Другие продукты, полезные при травмах
Помимо получения достаточного количества кальция и витамина D, хорошее потребление следующих питательных веществ может способствовать более быстрому восстановлению после переломов костей:
Магний: повышает прочность и упругость костей. Содержится в миндале, кешью, арахисе, кожуре картофеля, коричневом рисе, фасоли, черноглазом горохе, чечевице и молоке.
Кремний: играет важную роль на ранних стадиях формирования кости. Лучшие источники — цельнозерновые и крупы, морковь и стручковая фасоль.
Витамины K1 и K2: направляют кальций к костям и помогают улучшить прочность костей. Лучшие источники включают листовую зелень, брюссельскую капусту, чернослив, квашеную капусту, натто, мисо, субпродукты, яичные желтки и молочные продукты от коров травяного откорма.

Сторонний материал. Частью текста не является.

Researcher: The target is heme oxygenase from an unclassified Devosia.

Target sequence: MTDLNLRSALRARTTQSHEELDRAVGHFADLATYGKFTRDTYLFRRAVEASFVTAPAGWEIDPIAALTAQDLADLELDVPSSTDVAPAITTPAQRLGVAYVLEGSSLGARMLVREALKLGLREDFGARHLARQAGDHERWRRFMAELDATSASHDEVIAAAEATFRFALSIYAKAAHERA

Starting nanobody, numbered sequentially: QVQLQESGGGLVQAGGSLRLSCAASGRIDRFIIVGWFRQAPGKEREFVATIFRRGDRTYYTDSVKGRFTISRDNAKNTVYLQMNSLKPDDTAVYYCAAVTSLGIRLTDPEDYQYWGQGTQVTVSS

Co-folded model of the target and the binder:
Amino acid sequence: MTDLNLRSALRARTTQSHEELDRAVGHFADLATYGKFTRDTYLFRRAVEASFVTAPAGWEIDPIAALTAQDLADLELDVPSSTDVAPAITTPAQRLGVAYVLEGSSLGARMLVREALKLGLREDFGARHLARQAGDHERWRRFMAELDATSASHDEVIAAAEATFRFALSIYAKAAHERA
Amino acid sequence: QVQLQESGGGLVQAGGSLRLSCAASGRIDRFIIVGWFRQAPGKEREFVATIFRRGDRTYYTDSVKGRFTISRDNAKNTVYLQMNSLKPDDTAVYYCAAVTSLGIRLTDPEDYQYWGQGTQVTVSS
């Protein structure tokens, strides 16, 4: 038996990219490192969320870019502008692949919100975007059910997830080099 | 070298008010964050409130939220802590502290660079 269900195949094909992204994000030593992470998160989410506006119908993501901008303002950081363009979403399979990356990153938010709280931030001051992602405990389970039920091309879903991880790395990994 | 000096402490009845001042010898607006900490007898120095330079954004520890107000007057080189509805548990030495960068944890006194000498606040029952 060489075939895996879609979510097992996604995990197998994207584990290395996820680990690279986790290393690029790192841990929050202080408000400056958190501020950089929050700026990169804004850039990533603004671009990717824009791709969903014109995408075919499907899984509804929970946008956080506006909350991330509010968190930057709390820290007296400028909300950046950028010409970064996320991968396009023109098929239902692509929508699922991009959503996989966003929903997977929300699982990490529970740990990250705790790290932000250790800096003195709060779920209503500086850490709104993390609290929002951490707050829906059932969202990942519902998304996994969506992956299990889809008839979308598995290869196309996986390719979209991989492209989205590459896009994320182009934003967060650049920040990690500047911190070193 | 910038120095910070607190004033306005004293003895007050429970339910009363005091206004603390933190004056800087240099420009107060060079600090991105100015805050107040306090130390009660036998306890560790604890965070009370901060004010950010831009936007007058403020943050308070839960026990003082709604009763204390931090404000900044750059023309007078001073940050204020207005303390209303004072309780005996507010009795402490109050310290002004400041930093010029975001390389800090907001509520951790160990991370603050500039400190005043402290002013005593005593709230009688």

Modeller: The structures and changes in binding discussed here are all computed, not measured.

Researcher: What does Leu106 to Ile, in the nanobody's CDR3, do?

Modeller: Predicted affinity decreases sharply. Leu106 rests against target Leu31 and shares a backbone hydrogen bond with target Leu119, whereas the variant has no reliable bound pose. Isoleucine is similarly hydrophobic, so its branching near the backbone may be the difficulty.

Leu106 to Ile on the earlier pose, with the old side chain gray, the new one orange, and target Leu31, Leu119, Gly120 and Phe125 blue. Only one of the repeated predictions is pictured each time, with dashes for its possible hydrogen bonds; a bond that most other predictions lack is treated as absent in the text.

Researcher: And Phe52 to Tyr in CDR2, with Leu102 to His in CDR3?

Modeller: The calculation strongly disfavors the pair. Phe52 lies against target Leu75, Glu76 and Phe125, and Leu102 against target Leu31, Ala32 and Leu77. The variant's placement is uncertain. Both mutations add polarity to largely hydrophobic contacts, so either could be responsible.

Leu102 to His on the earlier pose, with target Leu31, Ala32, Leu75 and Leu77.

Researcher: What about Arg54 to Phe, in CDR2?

Бор: способствует здоровью костей за счет увеличения удержания кальция и магния и усиления действия витамина D. Чернослив — лучший диетический источник.
Инозитол: помогает улучшить всасывание кальция в костях. Содержится в дыне, грейпфруте, апельсинах и черносливе.
Аргинин: эта аминокислота необходима для производства оксида азота, соединения, необходимого для заживления переломов. Лучшие источники включают мясо, молочные продукты, птицу, морепродукты, орехи и овсянку.